WHAT YOU WILL DO: Take every line from the entries below that includes the word "single" and copy it.
----- DATA RECORDS -----
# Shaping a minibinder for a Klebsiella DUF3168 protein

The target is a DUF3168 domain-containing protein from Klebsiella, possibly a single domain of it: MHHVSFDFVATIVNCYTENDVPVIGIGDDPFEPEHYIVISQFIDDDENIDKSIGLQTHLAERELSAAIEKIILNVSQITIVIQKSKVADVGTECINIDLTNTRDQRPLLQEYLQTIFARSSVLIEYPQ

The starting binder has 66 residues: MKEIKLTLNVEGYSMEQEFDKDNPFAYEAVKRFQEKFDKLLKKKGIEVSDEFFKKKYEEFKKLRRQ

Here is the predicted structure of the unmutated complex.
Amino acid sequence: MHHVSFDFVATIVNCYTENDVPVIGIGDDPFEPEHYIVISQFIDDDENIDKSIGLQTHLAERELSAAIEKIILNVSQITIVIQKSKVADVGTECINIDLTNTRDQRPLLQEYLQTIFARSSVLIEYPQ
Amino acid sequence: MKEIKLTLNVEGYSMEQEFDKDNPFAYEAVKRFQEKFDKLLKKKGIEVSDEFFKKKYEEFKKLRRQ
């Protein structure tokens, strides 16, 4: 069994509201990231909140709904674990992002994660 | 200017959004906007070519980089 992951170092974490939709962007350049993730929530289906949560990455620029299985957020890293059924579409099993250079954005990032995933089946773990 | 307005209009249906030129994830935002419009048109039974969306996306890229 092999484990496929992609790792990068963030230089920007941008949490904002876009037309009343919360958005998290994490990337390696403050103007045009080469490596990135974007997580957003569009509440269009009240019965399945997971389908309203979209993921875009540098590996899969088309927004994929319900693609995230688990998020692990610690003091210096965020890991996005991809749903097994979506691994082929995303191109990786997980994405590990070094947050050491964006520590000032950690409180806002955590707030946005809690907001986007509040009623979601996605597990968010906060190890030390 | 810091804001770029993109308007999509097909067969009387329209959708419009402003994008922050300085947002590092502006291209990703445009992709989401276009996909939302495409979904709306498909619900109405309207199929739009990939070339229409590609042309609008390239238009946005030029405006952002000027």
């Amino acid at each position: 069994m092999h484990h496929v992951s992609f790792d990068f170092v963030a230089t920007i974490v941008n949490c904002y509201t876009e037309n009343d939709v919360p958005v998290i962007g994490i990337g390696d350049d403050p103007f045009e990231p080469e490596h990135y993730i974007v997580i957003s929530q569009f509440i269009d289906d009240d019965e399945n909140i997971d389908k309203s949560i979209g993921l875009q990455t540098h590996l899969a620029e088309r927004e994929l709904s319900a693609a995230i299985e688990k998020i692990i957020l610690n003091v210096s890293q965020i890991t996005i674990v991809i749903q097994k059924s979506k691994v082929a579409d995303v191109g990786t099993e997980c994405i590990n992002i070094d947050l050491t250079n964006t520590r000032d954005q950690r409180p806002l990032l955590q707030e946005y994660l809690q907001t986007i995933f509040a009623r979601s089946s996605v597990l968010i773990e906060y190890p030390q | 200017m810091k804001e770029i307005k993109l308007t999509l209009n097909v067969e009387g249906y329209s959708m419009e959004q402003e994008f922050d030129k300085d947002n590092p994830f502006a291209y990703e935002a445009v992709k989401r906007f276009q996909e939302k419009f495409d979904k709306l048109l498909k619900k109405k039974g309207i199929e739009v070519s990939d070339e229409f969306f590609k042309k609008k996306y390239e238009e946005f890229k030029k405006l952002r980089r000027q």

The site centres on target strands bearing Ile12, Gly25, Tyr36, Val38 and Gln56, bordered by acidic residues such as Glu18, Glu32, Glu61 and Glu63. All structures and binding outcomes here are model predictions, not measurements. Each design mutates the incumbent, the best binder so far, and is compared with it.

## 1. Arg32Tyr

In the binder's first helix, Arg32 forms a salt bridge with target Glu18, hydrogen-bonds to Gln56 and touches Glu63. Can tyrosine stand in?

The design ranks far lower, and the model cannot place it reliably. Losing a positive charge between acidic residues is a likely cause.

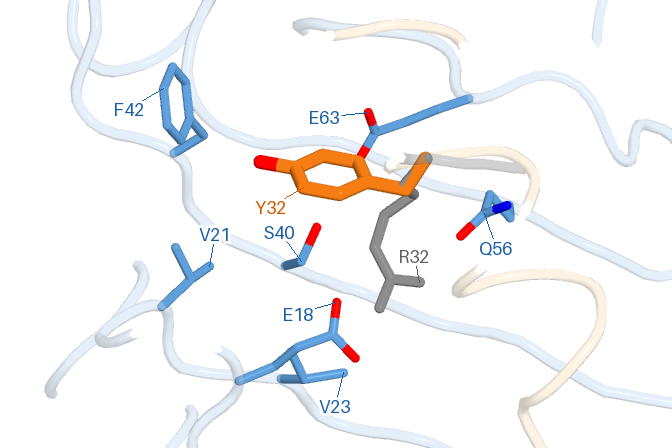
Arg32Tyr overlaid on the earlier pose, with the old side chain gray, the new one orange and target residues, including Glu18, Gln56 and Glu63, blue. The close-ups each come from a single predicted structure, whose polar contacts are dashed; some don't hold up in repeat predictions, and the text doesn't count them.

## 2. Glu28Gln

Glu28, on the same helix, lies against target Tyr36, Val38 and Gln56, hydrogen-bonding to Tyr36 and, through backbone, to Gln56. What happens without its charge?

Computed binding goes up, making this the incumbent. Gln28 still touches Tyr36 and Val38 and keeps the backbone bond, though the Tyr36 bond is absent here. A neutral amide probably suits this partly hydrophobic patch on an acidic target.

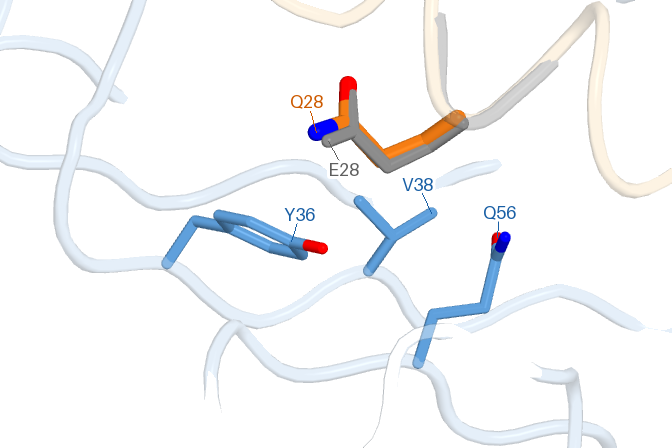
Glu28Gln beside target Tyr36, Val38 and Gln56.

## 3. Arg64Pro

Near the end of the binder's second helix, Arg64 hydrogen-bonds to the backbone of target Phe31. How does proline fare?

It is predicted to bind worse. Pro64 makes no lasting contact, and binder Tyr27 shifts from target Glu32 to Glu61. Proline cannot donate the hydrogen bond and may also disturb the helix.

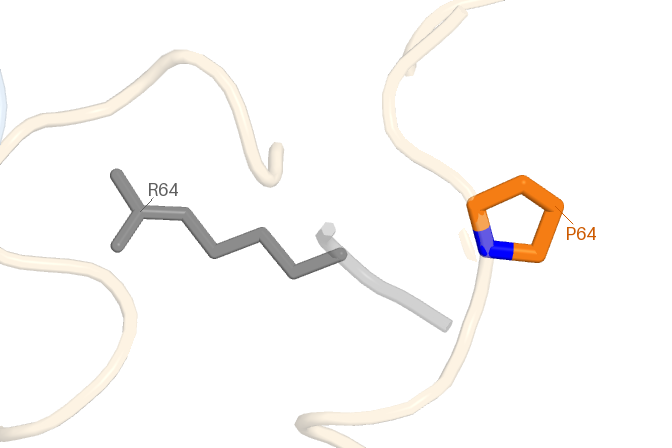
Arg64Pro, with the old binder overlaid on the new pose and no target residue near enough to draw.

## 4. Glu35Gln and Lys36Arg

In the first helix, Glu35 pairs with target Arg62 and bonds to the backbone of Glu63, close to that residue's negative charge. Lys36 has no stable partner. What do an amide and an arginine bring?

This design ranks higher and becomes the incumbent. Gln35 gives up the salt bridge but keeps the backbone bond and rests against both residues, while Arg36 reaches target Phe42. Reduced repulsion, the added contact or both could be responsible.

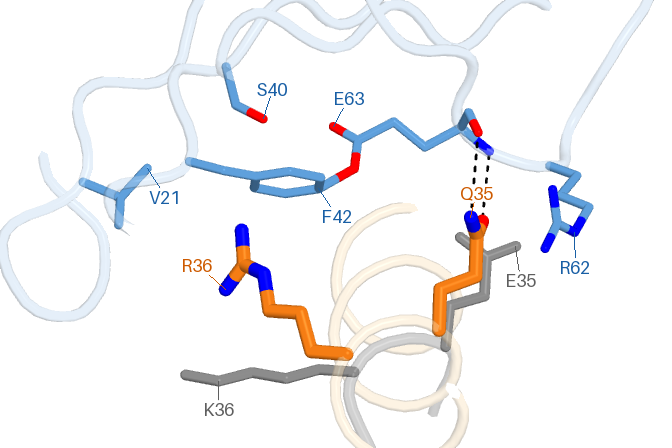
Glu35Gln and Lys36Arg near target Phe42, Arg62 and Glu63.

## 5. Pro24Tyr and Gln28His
-----
REPLY:
The target is a DUF3168 domain-containing protein from Klebsiella, possibly a single domain of it: MHHVSFDFVATIVNCYTENDVPVIGIGDDPFEPEHYIVISQFIDDDENIDKSIGLQTHLAERELSAAIEKIILNVSQITIVIQKSKVADVGTECINIDLTNTRDQRPLLQEYLQTIFARSSVLIEYPQ
Arg32Tyr overlaid on the earlier pose, with the old side chain gray, the new one orange and target residues, including Glu18, Gln56 and Glu63, blue. The close-ups each come from a single predicted structure, whose polar contacts are dashed; some don't hold up in repeat predictions, and the text doesn't count them.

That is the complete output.